%%

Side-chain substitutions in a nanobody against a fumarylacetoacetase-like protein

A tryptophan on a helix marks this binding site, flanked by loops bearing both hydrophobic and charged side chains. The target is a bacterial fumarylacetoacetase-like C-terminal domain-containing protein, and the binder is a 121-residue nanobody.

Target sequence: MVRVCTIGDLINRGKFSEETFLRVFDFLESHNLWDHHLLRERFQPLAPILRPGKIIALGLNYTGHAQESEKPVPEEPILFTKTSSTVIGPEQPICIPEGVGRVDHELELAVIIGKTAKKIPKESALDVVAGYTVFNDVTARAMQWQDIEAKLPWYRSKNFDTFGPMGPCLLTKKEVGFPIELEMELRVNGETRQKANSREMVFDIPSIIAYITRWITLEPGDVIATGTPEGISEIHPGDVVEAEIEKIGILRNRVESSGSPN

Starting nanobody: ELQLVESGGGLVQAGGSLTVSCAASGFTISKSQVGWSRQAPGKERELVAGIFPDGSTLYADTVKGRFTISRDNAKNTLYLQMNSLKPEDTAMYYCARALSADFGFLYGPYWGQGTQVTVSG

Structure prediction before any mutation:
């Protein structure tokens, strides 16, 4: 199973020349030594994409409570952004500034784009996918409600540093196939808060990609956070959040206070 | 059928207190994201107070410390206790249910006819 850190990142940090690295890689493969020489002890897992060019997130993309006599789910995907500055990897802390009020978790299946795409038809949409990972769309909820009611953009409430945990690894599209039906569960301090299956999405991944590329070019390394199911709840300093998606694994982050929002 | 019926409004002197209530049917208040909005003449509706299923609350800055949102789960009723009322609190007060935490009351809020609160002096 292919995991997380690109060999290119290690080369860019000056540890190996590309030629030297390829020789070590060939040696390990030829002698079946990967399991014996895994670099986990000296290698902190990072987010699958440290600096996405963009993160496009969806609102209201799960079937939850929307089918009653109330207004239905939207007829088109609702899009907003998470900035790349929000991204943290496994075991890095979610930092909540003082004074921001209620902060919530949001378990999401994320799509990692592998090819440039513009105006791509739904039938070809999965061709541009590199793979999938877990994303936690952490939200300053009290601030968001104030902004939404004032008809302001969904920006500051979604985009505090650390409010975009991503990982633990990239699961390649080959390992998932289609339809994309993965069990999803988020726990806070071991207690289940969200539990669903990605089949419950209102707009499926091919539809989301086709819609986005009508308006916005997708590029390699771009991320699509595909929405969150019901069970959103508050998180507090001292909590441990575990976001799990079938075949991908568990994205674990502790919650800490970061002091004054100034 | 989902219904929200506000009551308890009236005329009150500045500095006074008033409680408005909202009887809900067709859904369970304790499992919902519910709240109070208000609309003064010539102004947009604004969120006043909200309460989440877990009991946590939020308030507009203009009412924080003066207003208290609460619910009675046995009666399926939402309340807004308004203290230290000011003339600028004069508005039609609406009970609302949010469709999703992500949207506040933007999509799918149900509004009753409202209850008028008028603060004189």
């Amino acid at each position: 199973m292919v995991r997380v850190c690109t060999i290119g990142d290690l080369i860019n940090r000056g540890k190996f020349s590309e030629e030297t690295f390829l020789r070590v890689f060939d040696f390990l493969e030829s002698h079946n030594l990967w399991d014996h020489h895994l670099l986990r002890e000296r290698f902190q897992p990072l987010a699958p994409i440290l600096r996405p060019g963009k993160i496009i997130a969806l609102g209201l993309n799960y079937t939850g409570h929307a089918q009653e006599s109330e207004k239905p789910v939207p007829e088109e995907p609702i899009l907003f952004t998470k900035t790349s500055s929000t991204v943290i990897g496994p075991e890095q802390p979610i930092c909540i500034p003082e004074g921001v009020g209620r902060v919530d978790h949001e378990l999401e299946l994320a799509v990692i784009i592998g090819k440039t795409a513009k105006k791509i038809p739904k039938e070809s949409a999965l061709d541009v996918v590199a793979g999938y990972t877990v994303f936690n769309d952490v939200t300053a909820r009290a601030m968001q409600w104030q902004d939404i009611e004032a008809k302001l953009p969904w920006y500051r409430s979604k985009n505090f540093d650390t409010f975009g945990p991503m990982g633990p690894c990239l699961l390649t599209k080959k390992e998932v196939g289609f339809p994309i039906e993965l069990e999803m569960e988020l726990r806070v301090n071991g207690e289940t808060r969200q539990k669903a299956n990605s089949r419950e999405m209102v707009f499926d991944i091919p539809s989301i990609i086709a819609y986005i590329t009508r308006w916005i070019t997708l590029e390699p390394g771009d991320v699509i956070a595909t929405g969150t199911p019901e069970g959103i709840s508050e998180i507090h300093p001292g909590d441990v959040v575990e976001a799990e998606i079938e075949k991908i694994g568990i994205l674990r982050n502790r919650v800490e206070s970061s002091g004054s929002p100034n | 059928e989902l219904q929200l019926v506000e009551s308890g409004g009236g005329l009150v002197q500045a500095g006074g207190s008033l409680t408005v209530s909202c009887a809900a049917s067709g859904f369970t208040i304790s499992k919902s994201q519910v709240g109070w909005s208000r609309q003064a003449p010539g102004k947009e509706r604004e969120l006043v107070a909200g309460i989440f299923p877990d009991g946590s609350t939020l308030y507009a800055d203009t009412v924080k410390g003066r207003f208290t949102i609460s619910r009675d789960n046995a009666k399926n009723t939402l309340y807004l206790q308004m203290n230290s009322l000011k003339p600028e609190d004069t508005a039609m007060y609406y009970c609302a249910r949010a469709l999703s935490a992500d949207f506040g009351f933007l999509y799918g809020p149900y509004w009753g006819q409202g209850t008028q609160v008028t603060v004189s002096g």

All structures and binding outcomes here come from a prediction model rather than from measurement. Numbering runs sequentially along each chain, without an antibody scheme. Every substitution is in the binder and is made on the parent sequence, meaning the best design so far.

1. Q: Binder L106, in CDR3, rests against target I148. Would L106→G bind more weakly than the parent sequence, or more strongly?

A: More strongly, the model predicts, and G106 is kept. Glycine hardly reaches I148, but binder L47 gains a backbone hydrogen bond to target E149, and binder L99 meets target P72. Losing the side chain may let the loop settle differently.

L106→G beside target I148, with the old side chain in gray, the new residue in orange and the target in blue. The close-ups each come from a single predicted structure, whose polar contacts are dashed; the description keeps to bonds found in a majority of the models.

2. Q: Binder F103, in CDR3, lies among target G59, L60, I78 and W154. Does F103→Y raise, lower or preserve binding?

%%

◆ **What the exercise asks**: All lines that contain the word "sequence" must be copied from the records above.

◆ **Response area**:
Target sequence: MVRVCTIGDLINRGKFSEETFLRVFDFLESHNLWDHHLLRERFQPLAPILRPGKIIALGLNYTGHAQESEKPVPEEPILFTKTSSTVIGPEQPICIPEGVGRVDHELELAVIIGKTAKKIPKESALDVVAGYTVFNDVTARAMQWQDIEAKLPWYRSKNFDTFGPMGPCLLTKKEVGFPIELEMELRVNGETRQKANSREMVFDIPSIIAYITRWITLEPGDVIATGTPEGISEIHPGDVVEAEIEKIGILRNRVESSGSPN
All structures and binding outcomes here come from a prediction model rather than from measurement. Numbering runs sequentially along each chain, without an antibody scheme. Every substitution is in the binder and is made on the parent sequence, meaning the best design so far.
1. Q: Binder L106, in CDR3, rests against target I148. Would L106→G bind more weakly than the parent sequence, or more strongly?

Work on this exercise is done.